Activity - Among the entries, find the lines with the string "tryptophan" and copy them.

┌──

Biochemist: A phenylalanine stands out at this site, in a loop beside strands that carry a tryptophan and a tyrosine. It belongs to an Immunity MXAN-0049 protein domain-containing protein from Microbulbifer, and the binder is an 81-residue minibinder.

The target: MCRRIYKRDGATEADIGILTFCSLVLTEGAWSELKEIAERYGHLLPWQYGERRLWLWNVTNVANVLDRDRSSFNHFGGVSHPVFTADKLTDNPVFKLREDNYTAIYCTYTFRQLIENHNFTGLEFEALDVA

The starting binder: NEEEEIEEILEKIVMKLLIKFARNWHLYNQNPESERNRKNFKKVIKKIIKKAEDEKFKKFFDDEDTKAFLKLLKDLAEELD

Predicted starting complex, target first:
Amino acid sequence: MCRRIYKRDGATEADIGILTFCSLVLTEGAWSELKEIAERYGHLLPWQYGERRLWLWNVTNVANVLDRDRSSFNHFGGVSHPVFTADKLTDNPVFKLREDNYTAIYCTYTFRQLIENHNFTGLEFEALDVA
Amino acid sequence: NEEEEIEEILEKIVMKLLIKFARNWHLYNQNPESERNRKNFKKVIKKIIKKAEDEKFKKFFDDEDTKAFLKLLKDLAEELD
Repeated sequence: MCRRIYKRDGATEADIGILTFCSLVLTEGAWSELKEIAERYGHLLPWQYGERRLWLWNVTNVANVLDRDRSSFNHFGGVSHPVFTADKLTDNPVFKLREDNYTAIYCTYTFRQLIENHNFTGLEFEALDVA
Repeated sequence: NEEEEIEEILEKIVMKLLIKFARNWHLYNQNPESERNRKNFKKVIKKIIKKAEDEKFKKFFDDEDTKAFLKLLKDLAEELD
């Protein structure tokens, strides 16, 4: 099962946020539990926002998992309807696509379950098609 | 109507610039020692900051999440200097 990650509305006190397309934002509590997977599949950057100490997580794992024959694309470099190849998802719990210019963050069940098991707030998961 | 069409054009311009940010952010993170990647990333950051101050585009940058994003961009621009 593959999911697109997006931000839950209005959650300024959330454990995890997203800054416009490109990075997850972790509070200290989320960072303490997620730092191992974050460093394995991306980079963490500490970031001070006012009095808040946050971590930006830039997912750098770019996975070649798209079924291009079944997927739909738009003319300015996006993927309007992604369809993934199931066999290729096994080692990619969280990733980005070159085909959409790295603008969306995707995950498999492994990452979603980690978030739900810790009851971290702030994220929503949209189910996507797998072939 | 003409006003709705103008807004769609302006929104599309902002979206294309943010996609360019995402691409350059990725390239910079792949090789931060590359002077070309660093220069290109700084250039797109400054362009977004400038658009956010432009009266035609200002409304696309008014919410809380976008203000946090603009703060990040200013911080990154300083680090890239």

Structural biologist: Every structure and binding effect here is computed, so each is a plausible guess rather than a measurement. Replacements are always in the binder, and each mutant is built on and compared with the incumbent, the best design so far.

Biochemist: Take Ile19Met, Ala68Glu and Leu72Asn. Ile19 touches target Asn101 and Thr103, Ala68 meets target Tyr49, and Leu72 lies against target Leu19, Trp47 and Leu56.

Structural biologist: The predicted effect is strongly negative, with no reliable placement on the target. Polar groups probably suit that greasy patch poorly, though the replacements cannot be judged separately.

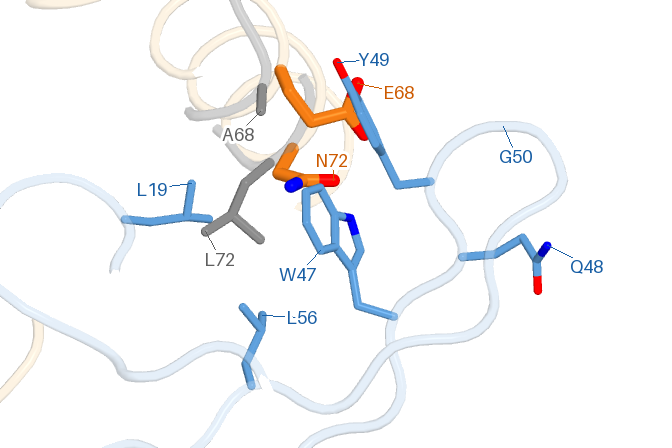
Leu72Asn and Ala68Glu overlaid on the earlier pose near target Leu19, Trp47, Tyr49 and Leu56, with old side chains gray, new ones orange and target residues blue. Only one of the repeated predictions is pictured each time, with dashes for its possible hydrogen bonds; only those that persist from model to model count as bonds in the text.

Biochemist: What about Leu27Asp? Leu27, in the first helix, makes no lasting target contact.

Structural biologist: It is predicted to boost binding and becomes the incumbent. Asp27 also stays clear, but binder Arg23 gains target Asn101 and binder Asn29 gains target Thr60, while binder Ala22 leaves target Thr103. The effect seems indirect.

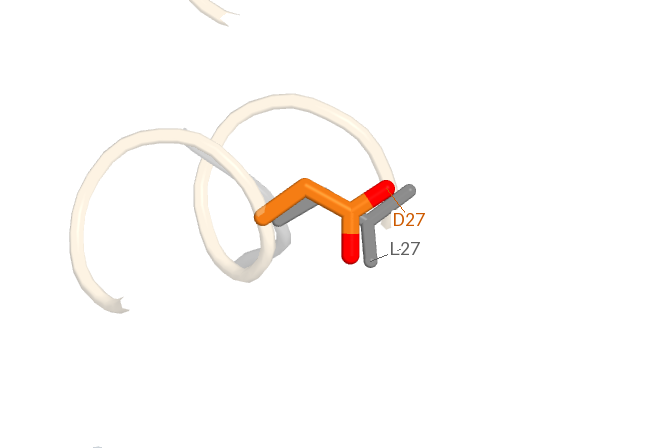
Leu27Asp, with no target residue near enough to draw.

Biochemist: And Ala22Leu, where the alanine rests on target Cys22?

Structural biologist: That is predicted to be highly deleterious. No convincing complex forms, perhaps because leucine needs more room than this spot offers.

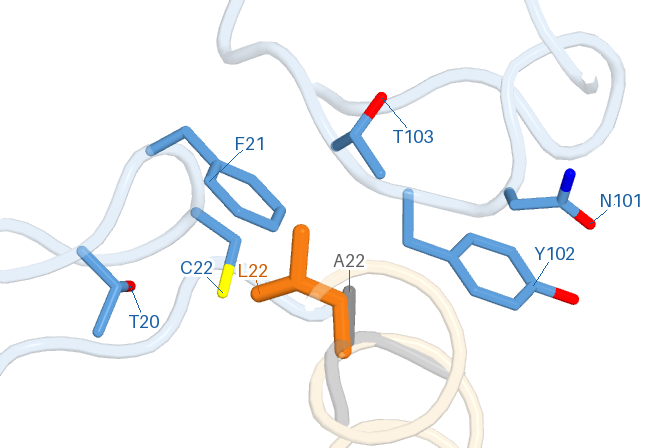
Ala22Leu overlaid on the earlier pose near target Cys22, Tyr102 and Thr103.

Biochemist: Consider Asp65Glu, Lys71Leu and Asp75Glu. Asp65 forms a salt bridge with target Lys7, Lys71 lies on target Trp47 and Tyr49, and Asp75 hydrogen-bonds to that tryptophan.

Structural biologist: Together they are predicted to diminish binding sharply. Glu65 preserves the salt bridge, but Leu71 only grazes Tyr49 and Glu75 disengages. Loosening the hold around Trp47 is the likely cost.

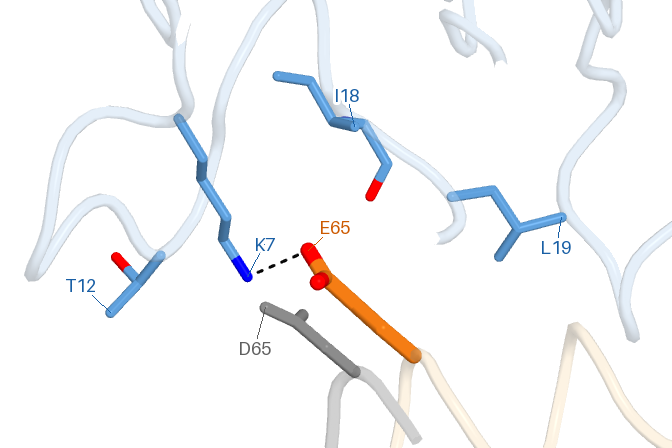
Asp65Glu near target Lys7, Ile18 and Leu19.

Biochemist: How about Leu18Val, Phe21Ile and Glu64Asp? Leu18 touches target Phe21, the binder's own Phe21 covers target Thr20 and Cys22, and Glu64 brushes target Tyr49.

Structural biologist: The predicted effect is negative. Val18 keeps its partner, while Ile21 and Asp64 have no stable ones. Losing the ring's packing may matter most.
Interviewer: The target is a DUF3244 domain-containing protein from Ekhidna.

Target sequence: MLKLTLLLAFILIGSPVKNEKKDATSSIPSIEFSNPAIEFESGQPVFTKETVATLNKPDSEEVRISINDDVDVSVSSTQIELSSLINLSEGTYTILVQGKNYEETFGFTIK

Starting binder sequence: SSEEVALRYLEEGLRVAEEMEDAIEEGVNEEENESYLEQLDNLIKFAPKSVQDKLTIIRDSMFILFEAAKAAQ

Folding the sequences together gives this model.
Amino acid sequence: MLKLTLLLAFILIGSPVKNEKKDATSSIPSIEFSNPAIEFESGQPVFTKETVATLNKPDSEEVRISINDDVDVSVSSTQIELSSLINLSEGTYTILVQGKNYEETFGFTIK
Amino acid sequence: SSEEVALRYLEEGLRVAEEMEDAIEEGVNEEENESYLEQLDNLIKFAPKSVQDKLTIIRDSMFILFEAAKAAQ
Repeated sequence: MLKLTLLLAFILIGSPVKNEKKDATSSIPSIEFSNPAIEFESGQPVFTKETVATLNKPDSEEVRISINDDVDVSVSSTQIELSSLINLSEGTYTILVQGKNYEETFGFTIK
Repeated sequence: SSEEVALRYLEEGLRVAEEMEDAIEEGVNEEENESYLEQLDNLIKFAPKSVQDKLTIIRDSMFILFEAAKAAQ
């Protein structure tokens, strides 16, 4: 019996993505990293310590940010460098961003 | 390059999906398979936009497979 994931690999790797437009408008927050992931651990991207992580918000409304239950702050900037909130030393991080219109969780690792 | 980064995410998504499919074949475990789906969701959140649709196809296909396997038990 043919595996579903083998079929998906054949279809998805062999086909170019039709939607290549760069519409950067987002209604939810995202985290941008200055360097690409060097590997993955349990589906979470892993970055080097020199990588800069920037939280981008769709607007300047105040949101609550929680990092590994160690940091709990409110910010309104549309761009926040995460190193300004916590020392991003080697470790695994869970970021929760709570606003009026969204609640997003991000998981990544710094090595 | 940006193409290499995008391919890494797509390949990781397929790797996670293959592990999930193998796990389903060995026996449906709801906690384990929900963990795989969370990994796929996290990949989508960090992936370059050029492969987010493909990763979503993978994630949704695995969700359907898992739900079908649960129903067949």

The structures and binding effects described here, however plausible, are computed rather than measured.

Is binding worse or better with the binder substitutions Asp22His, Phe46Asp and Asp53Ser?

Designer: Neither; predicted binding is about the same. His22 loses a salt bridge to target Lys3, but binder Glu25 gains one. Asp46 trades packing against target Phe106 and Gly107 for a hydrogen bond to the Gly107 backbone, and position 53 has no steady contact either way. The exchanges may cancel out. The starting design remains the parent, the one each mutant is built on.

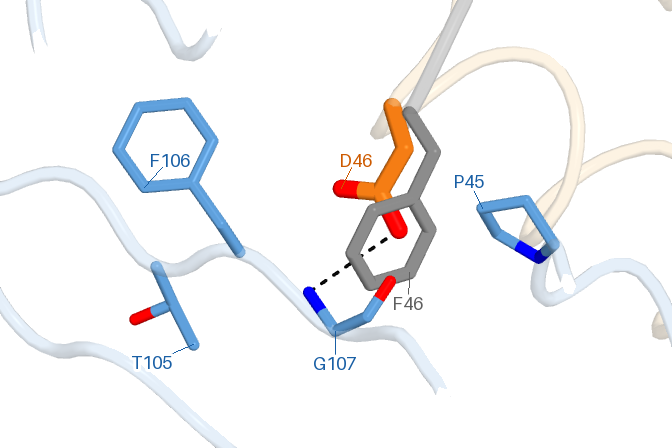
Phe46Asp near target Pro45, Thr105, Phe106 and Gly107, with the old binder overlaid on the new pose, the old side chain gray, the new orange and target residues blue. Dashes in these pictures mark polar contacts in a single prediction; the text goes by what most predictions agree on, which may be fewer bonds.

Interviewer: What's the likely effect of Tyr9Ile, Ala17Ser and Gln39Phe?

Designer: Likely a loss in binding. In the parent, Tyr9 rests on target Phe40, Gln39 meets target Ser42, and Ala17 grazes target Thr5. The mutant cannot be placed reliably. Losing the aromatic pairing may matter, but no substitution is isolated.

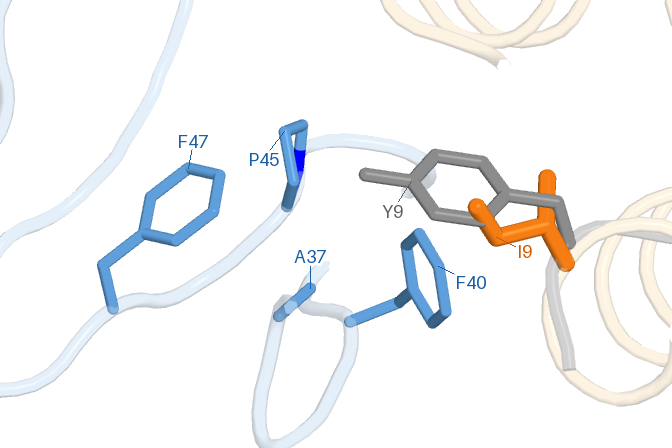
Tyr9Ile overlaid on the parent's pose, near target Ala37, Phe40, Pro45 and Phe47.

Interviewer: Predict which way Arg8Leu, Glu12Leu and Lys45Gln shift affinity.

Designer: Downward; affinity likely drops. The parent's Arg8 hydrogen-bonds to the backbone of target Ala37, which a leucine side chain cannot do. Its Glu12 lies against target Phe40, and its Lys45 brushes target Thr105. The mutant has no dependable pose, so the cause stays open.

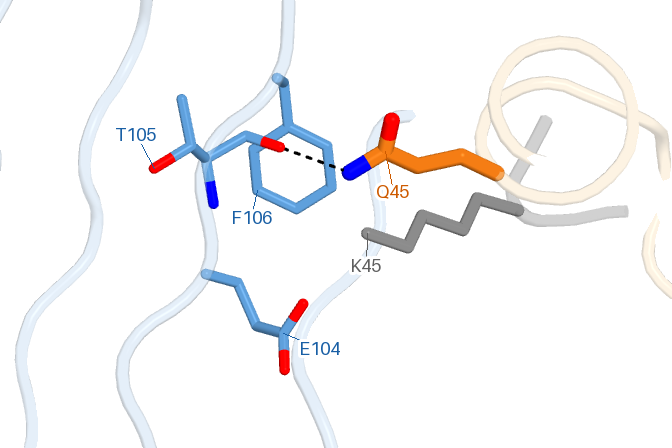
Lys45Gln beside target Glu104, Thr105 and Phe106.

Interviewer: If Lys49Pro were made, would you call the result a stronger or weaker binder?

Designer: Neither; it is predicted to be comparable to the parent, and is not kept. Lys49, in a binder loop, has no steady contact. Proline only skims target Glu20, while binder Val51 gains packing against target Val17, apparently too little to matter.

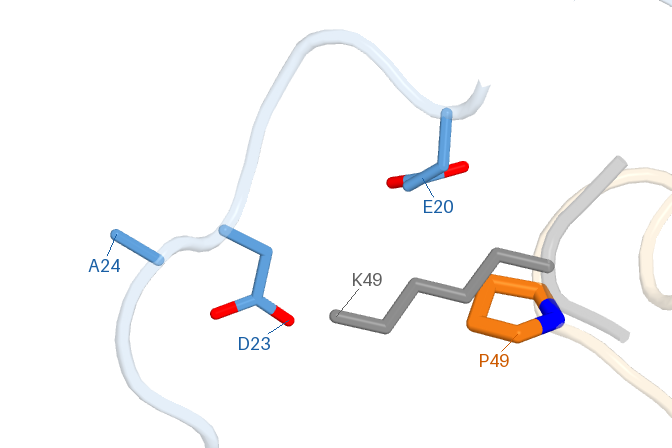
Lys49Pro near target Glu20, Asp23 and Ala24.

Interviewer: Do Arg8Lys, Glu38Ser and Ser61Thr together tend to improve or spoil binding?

└──

Solution -
Biochemist: A phenylalanine stands out at this site, in a loop beside strands that carry a tryptophan and a tyrosine. It belongs to an Immunity MXAN-0049 protein domain-containing protein from Microbulbifer, and the binder is an 81-residue minibinder.
Biochemist: Consider Asp65Glu, Lys71Leu and Asp75Glu. Asp65 forms a salt bridge with target Lys7, Lys71 lies on target Trp47 and Tyr49, and Asp75 hydrogen-bonds to that tryptophan.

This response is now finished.